Er hat im Laufe der Jahre sogar eine Typologie der Diebe entwickelt. »Spontandiebstahl« nennt er es, wenn Spaziergänger auf seinen Anlagen Kirschen oder Äpfel pflücken. Dann gebe es die Leute, die ihren Diebstahl planen würden und sich tagsüber schon mal umschauten. »Abends kommen sie dann mit ihrem Auto und füllen ein paar Tüten.« Den größten wirtschaftlichen Schaden verursachen die Diebe, die ihre Beute weiterverkaufen wollen. »Vor zwei Jahren haben in einer Kirschenanlage mehrere Hundert Kilo gefehlt«, berichtet der Landwirt.
Kein Respekt
Fast noch mehr als der finanzielle Verlust schmerzt Spinner etwas anderes: »Diese Menschen haben keinen Respekt vor dem Eigentum und der Arbeit anderer.« Auch Ziegler sagt: »Es geht ja nicht nur um die Äpfel, sondern auch um meine Arbeit.«
Auch bei den Weinreben greifen Wanderer schon mal zu.

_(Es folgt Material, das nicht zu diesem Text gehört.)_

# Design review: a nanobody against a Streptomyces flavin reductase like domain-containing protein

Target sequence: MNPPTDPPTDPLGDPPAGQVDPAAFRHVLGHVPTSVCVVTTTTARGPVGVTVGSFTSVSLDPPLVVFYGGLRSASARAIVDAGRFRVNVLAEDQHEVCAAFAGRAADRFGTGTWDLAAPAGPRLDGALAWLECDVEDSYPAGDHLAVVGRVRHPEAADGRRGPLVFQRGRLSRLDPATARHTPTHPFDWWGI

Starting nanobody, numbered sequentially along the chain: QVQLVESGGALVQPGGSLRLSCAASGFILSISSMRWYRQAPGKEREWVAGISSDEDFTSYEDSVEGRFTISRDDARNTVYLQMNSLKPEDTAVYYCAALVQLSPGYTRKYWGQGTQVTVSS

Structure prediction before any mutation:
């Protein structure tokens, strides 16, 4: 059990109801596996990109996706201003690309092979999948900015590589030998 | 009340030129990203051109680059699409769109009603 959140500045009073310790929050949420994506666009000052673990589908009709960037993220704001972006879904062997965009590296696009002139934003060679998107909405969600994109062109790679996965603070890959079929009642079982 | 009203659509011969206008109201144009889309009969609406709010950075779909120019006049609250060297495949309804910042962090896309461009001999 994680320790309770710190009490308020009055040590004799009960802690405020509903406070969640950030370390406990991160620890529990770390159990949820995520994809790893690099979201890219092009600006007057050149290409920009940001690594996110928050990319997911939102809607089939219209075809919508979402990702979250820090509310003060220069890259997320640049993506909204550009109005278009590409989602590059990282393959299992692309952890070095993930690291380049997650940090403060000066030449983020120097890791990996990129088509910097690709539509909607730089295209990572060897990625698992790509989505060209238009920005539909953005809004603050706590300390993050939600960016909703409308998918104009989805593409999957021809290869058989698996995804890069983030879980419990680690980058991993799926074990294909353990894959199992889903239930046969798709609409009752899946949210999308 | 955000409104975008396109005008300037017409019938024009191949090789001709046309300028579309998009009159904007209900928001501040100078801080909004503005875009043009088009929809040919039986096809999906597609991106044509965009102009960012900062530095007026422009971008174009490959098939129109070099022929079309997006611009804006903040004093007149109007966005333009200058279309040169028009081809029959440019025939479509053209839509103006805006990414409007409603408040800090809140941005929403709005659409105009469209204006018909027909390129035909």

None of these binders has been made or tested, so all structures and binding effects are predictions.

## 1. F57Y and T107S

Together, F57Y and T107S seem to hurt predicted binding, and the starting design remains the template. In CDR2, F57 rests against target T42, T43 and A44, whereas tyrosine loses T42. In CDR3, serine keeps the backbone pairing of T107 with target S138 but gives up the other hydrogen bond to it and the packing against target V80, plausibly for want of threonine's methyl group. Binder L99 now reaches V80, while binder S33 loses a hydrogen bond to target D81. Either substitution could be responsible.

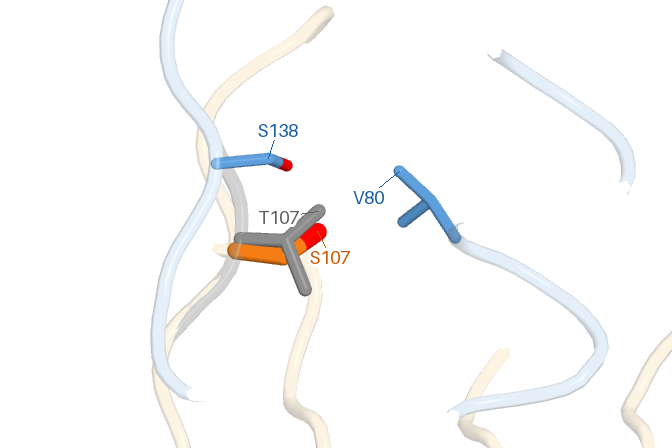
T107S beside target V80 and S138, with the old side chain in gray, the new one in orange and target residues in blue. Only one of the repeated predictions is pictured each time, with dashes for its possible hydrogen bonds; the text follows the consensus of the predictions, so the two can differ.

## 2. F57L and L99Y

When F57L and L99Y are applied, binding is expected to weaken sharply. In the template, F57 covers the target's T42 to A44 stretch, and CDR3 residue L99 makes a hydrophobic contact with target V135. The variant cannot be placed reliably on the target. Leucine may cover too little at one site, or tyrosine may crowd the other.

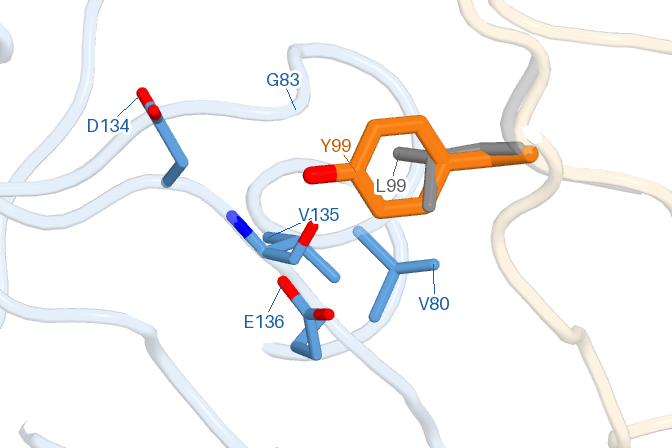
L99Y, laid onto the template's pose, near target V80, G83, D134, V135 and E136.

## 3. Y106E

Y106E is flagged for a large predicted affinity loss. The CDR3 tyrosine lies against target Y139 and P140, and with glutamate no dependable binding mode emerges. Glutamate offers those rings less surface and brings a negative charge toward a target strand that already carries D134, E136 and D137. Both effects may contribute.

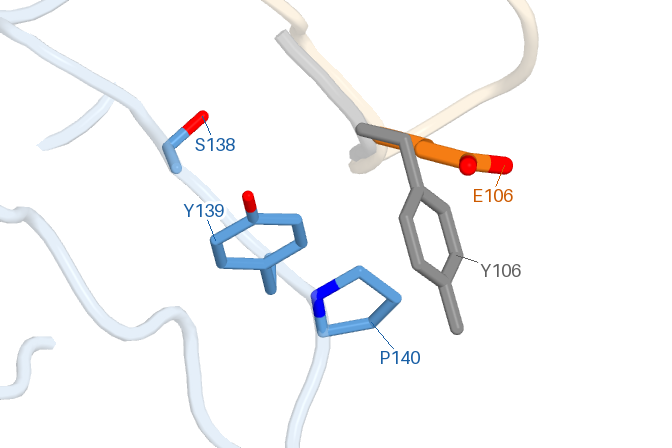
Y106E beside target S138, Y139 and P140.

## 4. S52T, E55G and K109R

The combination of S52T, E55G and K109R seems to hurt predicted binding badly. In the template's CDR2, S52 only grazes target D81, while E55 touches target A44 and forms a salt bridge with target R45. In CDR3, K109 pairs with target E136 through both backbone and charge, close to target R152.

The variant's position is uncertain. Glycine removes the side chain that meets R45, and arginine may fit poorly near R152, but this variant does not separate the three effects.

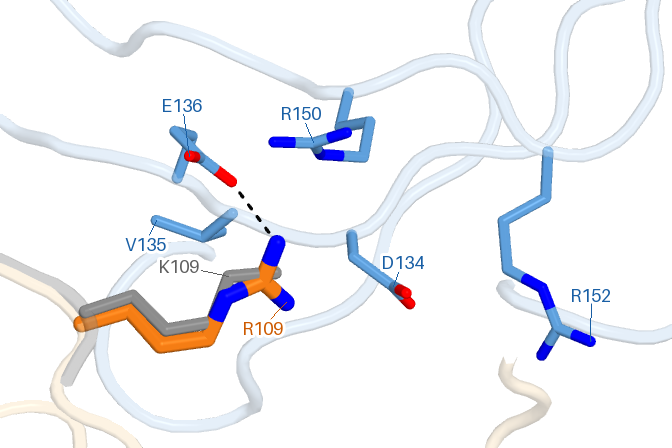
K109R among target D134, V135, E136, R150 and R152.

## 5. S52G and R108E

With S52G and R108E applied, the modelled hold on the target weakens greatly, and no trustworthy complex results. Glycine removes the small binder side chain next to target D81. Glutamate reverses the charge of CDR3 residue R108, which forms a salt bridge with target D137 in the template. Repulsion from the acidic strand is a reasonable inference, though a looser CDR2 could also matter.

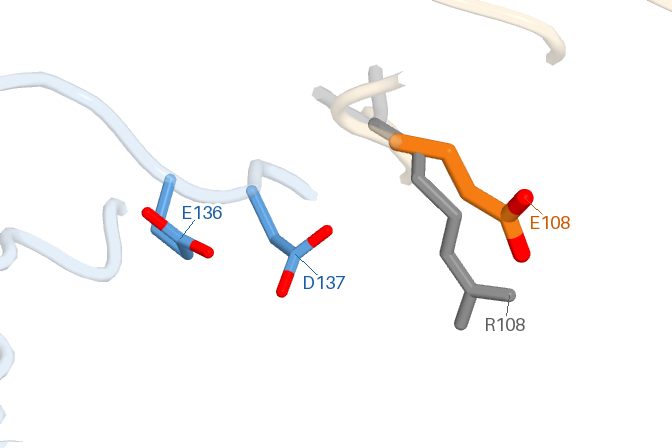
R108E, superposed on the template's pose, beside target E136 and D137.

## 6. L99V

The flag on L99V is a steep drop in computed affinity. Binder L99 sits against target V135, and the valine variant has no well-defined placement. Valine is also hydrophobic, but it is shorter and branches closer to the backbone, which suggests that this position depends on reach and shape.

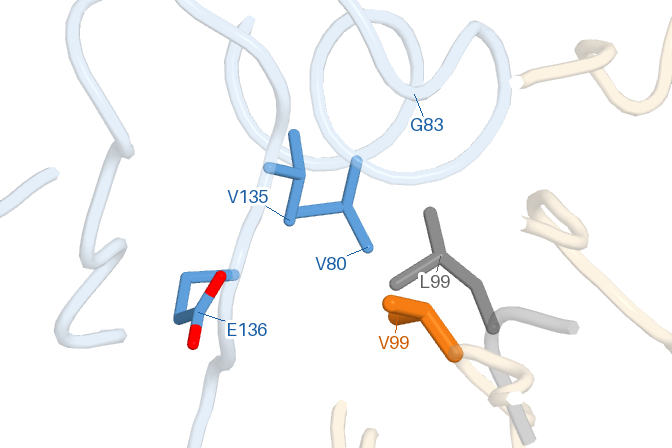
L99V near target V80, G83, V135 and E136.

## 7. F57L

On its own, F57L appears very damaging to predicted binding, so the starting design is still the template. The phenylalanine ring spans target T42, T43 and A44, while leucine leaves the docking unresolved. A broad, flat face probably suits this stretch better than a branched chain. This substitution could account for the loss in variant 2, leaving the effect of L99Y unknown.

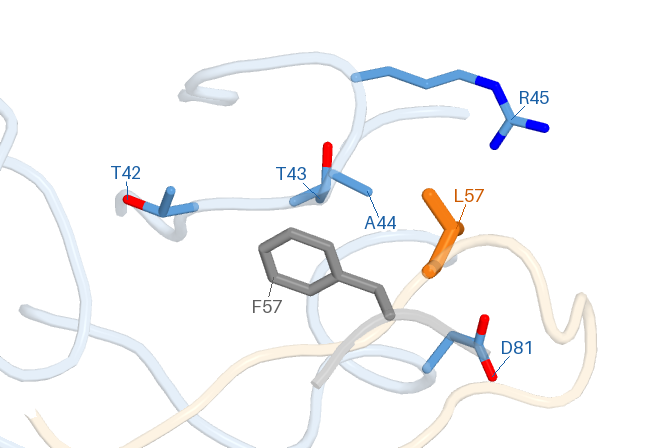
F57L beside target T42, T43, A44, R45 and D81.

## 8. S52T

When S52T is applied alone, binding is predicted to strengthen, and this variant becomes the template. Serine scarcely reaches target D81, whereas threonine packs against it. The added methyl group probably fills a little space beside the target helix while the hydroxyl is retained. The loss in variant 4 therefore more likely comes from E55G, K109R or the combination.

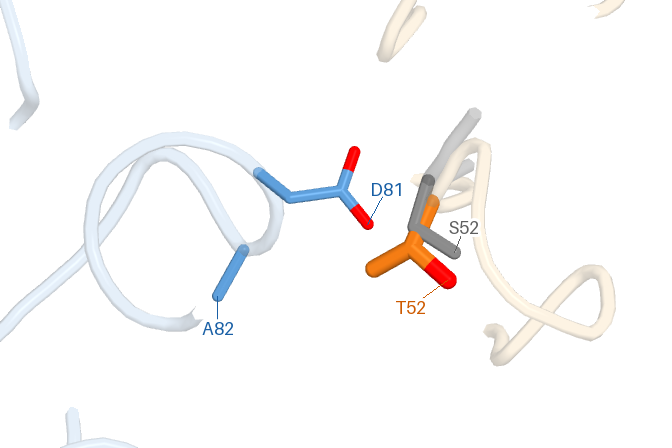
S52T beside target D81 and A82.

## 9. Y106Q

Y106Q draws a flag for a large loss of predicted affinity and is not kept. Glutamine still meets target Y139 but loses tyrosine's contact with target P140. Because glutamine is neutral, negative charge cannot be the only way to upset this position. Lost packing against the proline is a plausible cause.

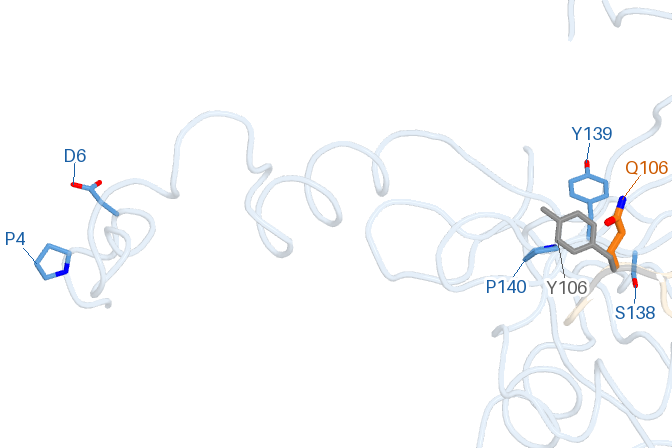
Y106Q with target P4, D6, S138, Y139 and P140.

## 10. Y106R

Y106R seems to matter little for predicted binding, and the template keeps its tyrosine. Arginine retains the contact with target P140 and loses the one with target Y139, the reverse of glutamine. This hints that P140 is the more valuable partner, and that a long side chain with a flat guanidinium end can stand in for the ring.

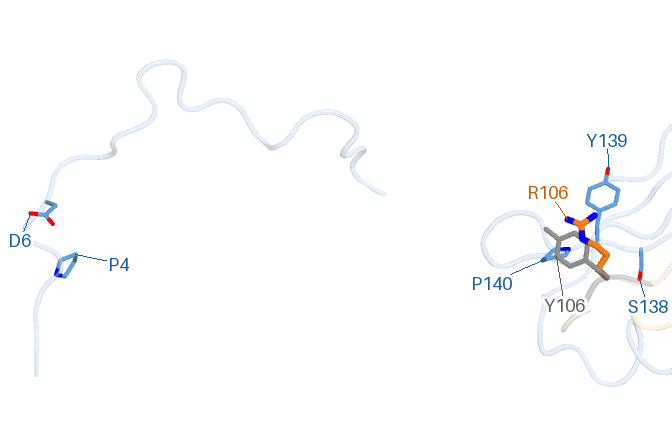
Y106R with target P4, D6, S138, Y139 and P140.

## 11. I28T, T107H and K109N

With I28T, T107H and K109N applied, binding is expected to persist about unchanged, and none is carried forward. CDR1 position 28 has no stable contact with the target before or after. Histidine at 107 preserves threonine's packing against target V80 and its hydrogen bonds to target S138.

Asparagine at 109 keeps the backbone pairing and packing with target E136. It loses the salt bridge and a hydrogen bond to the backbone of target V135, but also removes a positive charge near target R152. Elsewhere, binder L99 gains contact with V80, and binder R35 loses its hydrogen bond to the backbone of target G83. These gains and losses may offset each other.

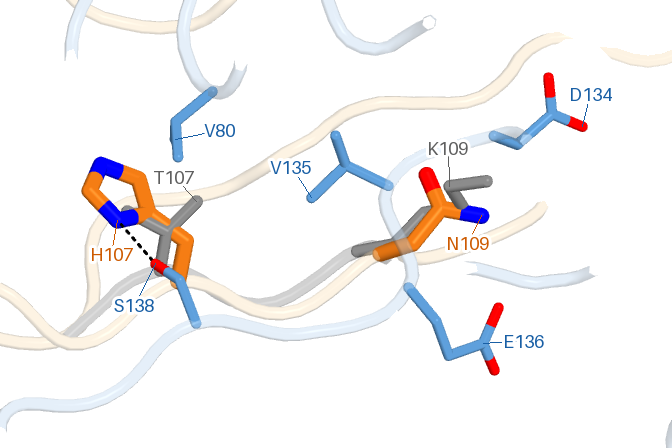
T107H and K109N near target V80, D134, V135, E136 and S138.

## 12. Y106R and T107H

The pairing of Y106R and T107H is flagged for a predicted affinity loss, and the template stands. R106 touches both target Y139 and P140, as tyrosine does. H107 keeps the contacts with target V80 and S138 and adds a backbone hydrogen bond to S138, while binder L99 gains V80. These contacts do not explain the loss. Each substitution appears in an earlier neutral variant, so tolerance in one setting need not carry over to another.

Für Peter Wohlfahrt, den Geschäftsführer des Badischen Weinbauverbandes, ist das zwar ärgerlich, »aber kein großes Problem«. Matthias Wolf, der Geschäftsführer des Weinguts Schloss Ortenberg, weiß auch warum: »Unsere Trauben eignen sich einfach nicht so gut zum Verzehr.«
Wie Mundraub behandelt
Auch beim Badischen Landwirtschaftlichen Hauptverband (BLHV) in Freiburg kennt man das Problem mit den Obstdieben. In diesem Jahr habe das teilweise immense Ausmaße angenomen, erklärt Pressesprecher Padraig Elsner. »Die Polizei hat das wie einen Mundraub behandelt«, kritisiert er. Viele Landwirte seien enttäuscht gewesen von der Arbeit der Polizei.

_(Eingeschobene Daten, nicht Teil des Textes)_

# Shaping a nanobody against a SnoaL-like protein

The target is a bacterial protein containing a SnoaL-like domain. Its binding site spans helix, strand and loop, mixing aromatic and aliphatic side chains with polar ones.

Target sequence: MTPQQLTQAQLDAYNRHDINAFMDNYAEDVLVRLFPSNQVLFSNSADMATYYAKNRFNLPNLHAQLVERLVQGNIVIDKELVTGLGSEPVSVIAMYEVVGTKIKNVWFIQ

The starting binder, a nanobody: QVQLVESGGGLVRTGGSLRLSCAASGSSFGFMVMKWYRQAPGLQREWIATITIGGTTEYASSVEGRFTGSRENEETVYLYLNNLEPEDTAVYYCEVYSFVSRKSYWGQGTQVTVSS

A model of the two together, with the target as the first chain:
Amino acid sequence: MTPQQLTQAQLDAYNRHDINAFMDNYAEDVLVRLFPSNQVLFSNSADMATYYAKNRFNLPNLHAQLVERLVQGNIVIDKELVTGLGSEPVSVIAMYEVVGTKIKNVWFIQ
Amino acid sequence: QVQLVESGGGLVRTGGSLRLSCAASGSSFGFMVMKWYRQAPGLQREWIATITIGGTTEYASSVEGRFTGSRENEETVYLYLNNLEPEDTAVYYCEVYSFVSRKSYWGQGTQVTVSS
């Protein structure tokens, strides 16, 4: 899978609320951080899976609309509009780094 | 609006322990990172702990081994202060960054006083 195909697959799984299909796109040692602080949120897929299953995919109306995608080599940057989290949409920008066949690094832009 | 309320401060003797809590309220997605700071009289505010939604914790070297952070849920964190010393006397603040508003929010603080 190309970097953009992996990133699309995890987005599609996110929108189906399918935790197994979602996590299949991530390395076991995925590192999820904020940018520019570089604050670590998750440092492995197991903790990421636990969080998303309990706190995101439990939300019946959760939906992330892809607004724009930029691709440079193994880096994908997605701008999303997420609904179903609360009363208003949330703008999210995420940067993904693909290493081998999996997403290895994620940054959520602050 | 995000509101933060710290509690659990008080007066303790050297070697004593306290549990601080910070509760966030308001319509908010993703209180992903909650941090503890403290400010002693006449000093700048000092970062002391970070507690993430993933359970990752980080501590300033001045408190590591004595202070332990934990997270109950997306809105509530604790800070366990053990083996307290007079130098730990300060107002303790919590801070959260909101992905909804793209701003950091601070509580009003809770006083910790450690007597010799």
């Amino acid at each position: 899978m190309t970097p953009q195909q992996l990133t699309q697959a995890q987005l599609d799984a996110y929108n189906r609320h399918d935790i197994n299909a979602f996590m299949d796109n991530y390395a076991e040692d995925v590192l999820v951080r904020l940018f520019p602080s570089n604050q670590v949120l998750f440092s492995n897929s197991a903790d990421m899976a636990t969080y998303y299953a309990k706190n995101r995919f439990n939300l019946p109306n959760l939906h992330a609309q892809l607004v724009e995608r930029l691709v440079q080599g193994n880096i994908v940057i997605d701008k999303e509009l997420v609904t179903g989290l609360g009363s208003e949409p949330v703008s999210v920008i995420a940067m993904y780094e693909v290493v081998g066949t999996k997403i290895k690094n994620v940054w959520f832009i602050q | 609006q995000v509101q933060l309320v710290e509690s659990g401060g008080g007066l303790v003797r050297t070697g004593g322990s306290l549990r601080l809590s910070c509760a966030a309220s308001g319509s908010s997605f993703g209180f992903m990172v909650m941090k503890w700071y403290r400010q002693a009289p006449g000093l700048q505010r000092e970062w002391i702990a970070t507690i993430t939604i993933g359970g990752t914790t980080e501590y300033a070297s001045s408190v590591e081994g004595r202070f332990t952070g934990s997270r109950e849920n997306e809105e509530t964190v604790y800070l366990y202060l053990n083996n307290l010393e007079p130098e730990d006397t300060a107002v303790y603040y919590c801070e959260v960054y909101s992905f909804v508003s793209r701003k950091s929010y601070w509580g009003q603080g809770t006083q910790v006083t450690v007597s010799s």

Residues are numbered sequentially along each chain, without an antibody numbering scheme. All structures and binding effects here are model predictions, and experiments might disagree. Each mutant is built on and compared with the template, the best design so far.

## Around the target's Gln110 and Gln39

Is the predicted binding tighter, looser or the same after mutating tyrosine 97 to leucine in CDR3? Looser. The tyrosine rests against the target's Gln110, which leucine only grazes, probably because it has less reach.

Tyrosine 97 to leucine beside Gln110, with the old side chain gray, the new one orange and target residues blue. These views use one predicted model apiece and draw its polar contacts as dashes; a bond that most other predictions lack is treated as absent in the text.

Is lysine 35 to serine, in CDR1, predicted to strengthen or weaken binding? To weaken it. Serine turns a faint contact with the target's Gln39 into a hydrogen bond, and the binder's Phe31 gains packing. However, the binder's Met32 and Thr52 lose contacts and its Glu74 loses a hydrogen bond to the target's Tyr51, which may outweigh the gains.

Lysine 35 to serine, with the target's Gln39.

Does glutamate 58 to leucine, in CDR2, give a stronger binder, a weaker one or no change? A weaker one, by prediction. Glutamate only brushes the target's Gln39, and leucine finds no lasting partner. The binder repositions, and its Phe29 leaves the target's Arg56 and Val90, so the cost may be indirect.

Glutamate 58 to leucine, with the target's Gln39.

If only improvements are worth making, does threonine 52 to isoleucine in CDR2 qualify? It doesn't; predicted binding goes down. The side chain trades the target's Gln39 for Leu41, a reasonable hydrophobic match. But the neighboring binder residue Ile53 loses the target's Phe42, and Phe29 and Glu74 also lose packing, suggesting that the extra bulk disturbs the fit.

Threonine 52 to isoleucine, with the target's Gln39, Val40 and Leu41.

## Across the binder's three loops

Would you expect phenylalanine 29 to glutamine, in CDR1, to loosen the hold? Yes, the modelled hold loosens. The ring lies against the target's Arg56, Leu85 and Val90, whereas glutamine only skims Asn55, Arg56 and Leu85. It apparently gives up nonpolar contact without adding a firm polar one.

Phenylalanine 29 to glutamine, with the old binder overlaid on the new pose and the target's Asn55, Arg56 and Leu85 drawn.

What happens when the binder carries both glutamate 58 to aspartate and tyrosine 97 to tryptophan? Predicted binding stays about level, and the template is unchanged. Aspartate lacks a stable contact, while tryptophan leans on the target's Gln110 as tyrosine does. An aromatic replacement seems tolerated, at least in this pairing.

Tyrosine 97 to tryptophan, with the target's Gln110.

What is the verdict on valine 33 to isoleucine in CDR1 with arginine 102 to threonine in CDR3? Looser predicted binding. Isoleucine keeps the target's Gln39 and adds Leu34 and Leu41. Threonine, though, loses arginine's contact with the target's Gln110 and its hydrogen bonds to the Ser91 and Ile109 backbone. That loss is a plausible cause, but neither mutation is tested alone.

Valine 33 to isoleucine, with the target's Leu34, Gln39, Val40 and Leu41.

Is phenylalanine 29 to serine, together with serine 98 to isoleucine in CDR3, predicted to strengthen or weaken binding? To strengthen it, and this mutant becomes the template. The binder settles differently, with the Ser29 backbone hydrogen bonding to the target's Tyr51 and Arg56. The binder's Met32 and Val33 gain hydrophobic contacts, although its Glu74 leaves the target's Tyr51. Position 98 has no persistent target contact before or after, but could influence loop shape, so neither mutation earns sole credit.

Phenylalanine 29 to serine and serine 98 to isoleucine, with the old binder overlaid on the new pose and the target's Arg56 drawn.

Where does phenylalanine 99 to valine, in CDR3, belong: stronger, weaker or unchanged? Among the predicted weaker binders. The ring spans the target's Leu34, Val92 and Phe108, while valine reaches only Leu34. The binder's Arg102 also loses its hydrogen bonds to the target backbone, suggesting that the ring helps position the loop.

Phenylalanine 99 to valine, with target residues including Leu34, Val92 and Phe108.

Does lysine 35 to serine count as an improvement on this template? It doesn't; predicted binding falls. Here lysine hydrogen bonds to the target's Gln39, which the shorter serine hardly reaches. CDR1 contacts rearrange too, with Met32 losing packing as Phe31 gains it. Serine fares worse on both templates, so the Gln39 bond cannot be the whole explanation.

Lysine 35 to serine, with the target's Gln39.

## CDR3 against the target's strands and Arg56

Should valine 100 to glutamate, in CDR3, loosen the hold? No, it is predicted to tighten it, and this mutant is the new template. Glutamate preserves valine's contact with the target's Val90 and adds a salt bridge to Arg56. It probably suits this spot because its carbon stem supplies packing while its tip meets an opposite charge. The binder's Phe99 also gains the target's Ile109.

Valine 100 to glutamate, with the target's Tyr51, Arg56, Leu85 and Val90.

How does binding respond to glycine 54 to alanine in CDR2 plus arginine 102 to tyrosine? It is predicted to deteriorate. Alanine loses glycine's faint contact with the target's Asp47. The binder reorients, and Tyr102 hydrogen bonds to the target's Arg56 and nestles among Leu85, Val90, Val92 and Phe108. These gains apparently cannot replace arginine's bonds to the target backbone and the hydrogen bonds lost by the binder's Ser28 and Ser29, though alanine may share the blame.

»Diese Aussage muss so entschieden zurückgewiesen werden«, sagt dazu Wolfgang Drescher, einer der Sprecher des Polizeipräsidiums Offenburg. »Die Polizei kann nur anzeigen, was ihr bekannt und angezeigt worden ist«, macht der Sprecher deutlich. Da nütze es nichts, sich gegenüber dem BLHV über Diebstähle zu beschweren, sich aber nicht an die Polizei zu wenden.
Drescher kann das auch mit Zahlen untermauern. Im laufenden Jahr sei bisher nur ein Fall aus dem Bereich Willstätt angezeigt worden. Damals ging es um fünf Kästen voll mit Äpfeln. Er geht aber von deutlich mehr Fällen in diesem Bereich aus. Das Dunkelfeld sei mit Sicherheit enorm hoch. Drescher appelliert deshalb an die Landwirte, die Diebstähle auch anzuzeigen. Zumindest Spinner hat er damit auf seiner Seite. Er zeigt die Leute an. »Nur dadurch kann man etwas erreichen.«
Den Tätern, so die Erfahrung Dreschers, fehle jedes Unrechtsbewusstsein. Das kann unangenehme Folgen haben. »Wer auch nur einen Apfel vom Baum oder eine Erdbeere vom Strauch pflückt, begeht Diebstahl«, erklärt Drescher.
Diese Strafe drohen den Dieben
»Wer auch nur eine Kirsche pflückt oder einen heruntergefallenen Apfel aufhebt und mitnimmt, aber auch an Ort und Stelle verzehrt, der begeht einen Diebstahl geringwertiger Sachen«, erklärt Polizeisprecher Wolfgang Drescher. Das bedeutet eine »Freiheitsstrafe bis zu fünf Jahren oder eine Geldstrafe«. Außerdem gelte: »Der Versuch ist strafbar.«
Wer einen Zaun übersteigt oder ihn aufschneidet, begeht besonders schweren Diebstahl. Die Strafandrohung dafür liegt laut Drescher zwischen drei Monaten und zehn Jahren. Nebenbei mache sich der Dieb auch des Hausfriedensbruchs schuldig.